“But she is not even in love with him!”

“I dare say not. He wants a wife: she accepts a husband. The two women who were in love with him he wouldn’t have.”

Lady Romfrey sighed deeply: “He has lost Cecilia! She might still have been his: but he has taken to that girl. And Madame de Rouaillout praises the girl because—oh! I see it—she has less to be jealous of in Miss Denham: of whose birth and blood we know nothing. Let that pass! If only she loved him! I cannot endure the thought of his marrying a girl who is not in love with him.”

“Just as you like, my dear.”

“I used to suspect Mr. Lydiard.”

“Perhaps he’s the man.”

“Oh, what an end of so brilliant a beginning!”

“It strikes me, my dear,” said the earl, “it’s the proper common sense beginning that may have a fairish end.”

“No, but what I feel is that he—our Nevil!—has accomplished hardly anything, if anything!”

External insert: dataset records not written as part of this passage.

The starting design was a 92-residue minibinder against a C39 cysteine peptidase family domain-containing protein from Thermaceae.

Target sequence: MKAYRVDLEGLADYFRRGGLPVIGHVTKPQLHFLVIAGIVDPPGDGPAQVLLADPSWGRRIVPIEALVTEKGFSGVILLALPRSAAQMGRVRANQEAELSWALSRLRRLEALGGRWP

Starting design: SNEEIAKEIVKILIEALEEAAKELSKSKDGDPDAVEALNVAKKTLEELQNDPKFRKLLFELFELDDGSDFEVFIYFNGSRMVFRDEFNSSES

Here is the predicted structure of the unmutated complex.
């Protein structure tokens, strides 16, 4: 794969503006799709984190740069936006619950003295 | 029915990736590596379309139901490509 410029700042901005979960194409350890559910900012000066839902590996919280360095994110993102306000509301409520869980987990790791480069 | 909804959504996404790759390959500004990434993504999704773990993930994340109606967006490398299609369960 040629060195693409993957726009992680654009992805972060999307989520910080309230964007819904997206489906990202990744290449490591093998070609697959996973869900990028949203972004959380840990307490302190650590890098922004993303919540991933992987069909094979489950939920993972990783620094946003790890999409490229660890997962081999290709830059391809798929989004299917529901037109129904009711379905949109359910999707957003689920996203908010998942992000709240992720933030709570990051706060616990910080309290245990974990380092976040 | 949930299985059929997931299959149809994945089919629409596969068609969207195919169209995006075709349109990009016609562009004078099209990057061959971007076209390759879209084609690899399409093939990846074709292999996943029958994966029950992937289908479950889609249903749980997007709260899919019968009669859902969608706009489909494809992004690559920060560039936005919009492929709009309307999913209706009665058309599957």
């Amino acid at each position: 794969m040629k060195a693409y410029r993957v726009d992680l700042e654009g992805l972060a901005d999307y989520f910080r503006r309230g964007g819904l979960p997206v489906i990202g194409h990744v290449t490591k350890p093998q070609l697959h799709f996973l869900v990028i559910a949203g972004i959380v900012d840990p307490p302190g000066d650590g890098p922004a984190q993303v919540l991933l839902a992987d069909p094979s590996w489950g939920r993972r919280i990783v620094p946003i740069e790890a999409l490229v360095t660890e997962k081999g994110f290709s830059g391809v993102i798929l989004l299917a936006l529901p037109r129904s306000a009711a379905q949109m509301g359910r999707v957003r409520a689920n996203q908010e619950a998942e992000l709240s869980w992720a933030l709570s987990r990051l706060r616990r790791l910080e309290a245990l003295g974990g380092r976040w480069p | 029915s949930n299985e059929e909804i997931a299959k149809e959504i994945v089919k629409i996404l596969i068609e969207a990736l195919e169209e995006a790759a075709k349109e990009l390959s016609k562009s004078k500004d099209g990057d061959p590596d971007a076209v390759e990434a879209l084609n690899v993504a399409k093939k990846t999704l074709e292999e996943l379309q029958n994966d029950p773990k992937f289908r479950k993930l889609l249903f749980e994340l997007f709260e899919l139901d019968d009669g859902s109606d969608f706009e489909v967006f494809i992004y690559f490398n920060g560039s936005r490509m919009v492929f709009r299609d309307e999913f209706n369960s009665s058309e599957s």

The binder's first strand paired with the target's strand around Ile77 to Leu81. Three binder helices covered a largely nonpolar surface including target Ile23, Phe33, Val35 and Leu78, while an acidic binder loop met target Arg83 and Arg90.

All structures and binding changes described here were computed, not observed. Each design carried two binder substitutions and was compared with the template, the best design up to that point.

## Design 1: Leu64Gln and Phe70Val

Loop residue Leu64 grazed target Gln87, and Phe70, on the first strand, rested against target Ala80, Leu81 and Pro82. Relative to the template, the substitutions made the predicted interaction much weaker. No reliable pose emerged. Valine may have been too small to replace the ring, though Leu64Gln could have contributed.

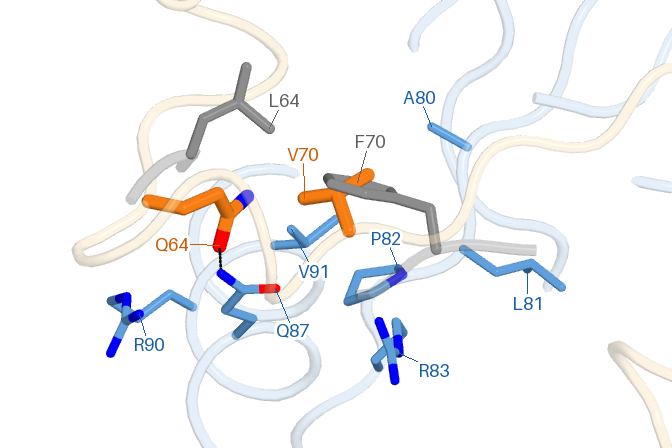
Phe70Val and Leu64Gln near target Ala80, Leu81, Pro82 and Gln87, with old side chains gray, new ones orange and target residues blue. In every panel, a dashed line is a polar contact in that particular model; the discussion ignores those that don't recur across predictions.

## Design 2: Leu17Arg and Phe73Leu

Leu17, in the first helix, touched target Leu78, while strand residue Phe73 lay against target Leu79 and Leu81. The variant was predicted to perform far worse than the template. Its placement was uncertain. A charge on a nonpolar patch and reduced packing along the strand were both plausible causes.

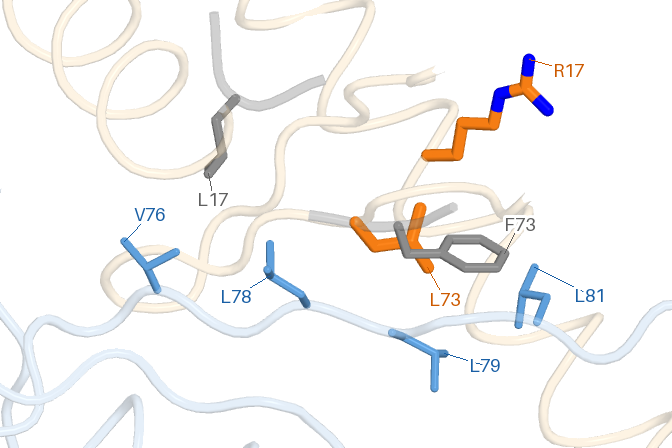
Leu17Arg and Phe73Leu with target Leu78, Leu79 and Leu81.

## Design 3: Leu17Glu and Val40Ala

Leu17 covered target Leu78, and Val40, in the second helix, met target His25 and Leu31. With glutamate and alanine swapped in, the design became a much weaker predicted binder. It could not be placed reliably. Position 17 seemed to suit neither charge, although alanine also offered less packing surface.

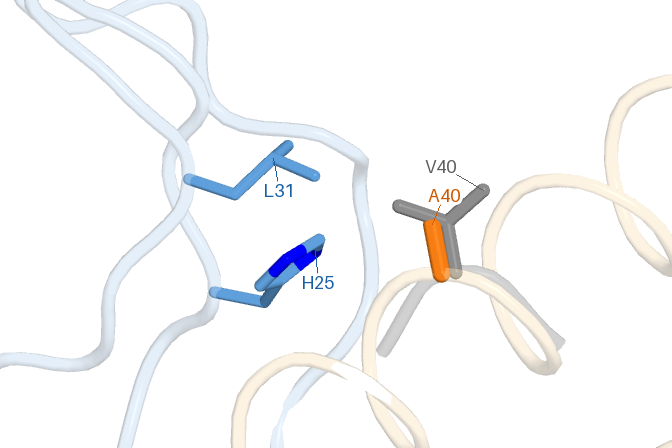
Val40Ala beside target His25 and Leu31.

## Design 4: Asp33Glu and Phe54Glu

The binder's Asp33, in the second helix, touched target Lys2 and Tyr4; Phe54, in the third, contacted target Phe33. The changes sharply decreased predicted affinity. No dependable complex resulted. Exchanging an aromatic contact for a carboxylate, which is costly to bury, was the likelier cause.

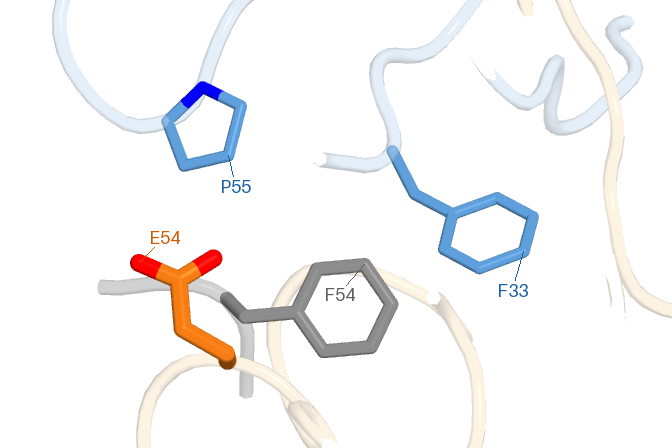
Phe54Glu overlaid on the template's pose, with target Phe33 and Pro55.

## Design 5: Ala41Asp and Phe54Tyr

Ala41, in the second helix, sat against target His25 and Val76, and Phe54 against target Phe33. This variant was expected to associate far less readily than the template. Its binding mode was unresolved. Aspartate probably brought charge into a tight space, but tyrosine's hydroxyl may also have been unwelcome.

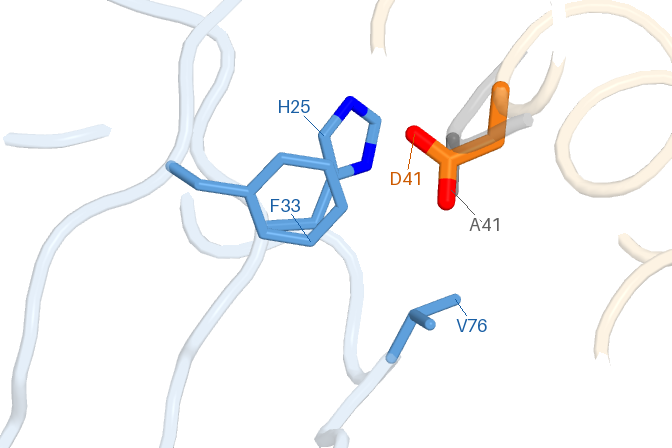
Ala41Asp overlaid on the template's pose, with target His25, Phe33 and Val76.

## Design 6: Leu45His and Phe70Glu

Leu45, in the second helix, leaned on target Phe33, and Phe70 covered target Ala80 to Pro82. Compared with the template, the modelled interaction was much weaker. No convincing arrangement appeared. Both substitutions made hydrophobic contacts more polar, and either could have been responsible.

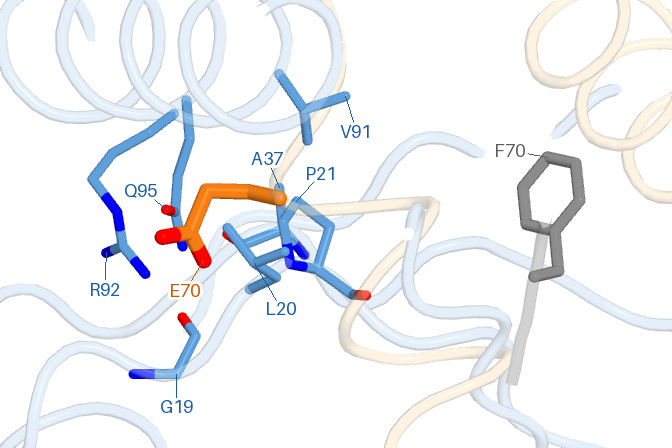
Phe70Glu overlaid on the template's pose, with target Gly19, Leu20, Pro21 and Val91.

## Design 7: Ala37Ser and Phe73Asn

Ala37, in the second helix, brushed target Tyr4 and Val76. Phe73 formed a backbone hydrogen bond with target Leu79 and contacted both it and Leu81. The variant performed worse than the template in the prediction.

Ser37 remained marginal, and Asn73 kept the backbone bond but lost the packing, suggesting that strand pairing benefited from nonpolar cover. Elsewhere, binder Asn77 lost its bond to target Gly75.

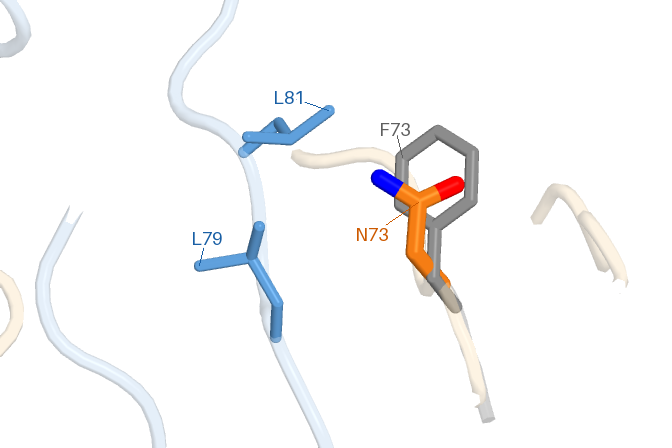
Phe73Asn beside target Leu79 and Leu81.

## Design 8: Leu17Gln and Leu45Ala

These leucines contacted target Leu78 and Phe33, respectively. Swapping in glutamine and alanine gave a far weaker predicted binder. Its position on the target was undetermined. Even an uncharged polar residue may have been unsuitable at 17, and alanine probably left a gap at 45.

“He hasn’t marched on London with a couple of hundred thousand men: no, he hasn’t done that,” the earl said, glancing back in his mind through Beauchamp’s career. “And he escapes what Stukely calls his nation’s scourge, in the shape of a statue turned out by an English chisel. No: we haven’t had much public excitement out of him. But one thing he did do: he got me down on my knees!